= Beginning of Section =

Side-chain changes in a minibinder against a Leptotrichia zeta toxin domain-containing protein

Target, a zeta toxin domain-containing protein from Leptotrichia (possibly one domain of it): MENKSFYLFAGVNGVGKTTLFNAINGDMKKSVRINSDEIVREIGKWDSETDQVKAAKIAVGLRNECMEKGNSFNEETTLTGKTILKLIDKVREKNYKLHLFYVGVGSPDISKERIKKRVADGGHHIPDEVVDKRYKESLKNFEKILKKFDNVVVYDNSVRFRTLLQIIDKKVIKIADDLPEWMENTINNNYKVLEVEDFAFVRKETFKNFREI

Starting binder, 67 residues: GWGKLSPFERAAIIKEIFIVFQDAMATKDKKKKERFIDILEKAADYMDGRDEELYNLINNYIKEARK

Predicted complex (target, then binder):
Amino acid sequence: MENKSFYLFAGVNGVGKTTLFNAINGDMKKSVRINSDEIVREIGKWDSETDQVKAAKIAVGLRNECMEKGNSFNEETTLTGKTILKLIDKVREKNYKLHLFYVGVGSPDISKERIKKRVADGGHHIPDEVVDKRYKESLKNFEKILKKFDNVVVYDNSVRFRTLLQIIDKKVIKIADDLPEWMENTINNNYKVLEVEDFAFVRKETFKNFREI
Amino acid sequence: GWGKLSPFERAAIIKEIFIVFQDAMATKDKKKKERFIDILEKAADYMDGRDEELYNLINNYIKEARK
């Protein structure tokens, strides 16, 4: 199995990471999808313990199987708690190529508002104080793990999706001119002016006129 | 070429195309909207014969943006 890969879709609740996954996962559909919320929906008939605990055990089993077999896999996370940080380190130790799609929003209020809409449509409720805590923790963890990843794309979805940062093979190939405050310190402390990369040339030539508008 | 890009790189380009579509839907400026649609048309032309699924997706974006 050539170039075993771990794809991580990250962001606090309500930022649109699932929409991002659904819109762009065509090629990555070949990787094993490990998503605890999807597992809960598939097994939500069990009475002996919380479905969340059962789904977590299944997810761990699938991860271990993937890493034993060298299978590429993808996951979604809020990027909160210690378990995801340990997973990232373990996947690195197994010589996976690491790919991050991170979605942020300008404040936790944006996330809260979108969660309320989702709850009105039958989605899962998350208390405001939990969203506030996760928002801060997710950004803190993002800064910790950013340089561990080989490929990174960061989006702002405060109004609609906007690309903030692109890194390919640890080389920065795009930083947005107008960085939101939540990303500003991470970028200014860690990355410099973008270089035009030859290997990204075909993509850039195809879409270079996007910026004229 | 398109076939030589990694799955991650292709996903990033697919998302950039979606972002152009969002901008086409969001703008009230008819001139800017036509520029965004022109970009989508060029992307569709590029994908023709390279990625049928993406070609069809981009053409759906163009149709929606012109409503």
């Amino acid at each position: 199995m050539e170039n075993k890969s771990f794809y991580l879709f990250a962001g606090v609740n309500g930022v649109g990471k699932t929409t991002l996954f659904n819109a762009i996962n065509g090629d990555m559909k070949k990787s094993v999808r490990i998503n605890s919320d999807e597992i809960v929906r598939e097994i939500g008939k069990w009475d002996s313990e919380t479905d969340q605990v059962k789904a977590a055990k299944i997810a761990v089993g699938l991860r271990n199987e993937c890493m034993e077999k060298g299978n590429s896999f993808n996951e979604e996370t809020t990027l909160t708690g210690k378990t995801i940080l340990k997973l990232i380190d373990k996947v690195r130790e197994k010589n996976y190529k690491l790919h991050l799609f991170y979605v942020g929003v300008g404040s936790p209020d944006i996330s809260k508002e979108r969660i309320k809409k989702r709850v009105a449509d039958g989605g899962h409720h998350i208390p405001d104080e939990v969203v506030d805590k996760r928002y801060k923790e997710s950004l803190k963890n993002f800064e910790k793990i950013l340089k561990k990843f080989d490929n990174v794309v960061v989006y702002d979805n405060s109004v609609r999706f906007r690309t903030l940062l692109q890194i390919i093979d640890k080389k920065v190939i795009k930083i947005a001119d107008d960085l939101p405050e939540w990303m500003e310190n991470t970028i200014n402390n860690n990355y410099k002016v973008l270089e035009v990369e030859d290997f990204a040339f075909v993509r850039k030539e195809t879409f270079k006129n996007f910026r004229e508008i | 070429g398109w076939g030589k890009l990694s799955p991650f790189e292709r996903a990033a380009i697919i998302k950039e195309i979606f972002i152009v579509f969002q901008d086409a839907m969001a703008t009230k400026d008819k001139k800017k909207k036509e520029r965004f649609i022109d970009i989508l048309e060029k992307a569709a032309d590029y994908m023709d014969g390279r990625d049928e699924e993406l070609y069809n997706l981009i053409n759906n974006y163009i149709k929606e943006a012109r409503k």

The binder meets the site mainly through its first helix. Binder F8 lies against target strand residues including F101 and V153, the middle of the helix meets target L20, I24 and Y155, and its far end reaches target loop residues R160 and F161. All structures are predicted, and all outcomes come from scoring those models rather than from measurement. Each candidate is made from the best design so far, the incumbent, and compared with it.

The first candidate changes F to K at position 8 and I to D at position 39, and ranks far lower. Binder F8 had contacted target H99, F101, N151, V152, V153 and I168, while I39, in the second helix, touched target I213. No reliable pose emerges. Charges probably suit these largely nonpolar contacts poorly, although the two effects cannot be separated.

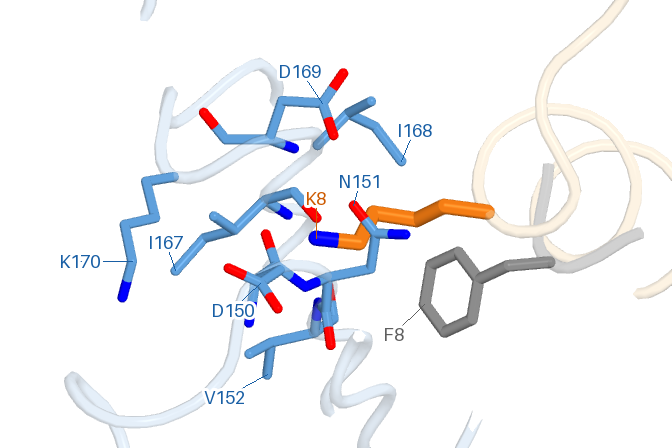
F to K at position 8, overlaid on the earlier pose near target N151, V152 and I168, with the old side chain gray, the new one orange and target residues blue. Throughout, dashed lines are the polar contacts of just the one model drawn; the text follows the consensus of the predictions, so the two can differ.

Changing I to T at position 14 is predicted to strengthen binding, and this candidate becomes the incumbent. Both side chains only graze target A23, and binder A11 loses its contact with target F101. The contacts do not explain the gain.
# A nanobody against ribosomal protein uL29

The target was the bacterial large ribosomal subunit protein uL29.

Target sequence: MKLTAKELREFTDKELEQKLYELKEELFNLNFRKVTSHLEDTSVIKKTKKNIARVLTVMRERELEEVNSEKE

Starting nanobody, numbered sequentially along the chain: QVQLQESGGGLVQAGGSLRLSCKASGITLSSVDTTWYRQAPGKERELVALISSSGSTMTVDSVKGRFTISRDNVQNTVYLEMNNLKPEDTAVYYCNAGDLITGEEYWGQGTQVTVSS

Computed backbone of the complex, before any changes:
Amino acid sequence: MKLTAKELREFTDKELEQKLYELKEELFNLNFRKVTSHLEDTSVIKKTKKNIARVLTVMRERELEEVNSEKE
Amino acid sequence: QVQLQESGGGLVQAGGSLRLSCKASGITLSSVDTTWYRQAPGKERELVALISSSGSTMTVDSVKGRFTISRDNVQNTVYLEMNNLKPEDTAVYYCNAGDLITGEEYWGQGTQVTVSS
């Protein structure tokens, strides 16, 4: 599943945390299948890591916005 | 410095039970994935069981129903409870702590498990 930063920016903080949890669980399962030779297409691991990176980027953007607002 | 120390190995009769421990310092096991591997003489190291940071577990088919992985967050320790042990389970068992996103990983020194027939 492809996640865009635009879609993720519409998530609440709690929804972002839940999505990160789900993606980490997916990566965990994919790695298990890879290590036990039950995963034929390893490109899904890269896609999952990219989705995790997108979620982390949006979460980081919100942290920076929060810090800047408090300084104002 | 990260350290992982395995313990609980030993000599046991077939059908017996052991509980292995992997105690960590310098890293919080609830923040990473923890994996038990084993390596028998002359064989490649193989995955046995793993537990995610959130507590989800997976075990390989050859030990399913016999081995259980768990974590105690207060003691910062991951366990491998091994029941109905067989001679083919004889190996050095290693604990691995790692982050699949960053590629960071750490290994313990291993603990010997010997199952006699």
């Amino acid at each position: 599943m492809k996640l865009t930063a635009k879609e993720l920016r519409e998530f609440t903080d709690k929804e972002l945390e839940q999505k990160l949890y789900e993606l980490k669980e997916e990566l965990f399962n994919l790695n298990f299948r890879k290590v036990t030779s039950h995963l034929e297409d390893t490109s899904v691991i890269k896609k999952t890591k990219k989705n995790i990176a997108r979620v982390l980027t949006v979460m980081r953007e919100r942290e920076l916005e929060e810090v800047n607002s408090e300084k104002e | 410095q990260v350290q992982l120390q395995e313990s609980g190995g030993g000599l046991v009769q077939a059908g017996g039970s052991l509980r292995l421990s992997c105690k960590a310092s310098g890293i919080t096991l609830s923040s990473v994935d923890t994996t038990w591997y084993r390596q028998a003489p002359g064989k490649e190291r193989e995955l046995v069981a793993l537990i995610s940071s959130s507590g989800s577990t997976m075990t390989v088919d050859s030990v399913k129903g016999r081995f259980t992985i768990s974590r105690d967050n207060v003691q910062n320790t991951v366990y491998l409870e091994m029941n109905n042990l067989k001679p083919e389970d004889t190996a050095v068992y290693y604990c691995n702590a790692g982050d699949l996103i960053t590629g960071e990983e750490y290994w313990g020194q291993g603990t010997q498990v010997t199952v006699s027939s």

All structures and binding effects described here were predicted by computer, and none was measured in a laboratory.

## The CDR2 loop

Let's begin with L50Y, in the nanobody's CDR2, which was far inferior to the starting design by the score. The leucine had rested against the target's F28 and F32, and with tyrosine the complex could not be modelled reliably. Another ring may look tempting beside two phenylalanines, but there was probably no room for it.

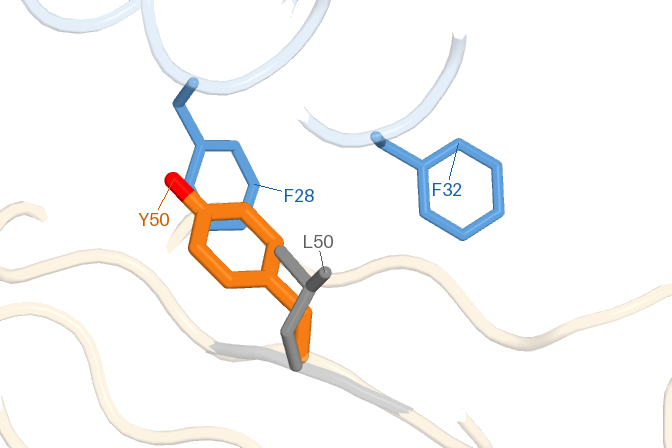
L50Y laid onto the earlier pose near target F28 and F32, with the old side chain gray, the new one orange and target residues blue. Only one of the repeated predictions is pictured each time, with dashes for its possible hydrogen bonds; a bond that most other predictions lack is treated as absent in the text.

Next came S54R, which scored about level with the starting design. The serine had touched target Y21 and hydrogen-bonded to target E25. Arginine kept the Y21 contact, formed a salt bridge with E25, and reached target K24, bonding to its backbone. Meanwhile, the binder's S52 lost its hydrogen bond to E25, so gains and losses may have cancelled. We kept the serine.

= End of Section =

Lines of the material may hold the string "gray". Copy each one that does.

F to K at position 8, overlaid on the earlier pose near target N151, V152 and I168, with the old side chain gray, the new one orange and target residues blue. Throughout, dashed lines are the polar contacts of just the one model drawn; the text follows the consensus of the predictions, so the two can differ.
L50Y laid onto the earlier pose near target F28 and F32, with the old side chain gray, the new one orange and target residues blue. Only one of the repeated predictions is pictured each time, with dashes for its possible hydrogen bonds; a bond that most other predictions lack is treated as absent in the text.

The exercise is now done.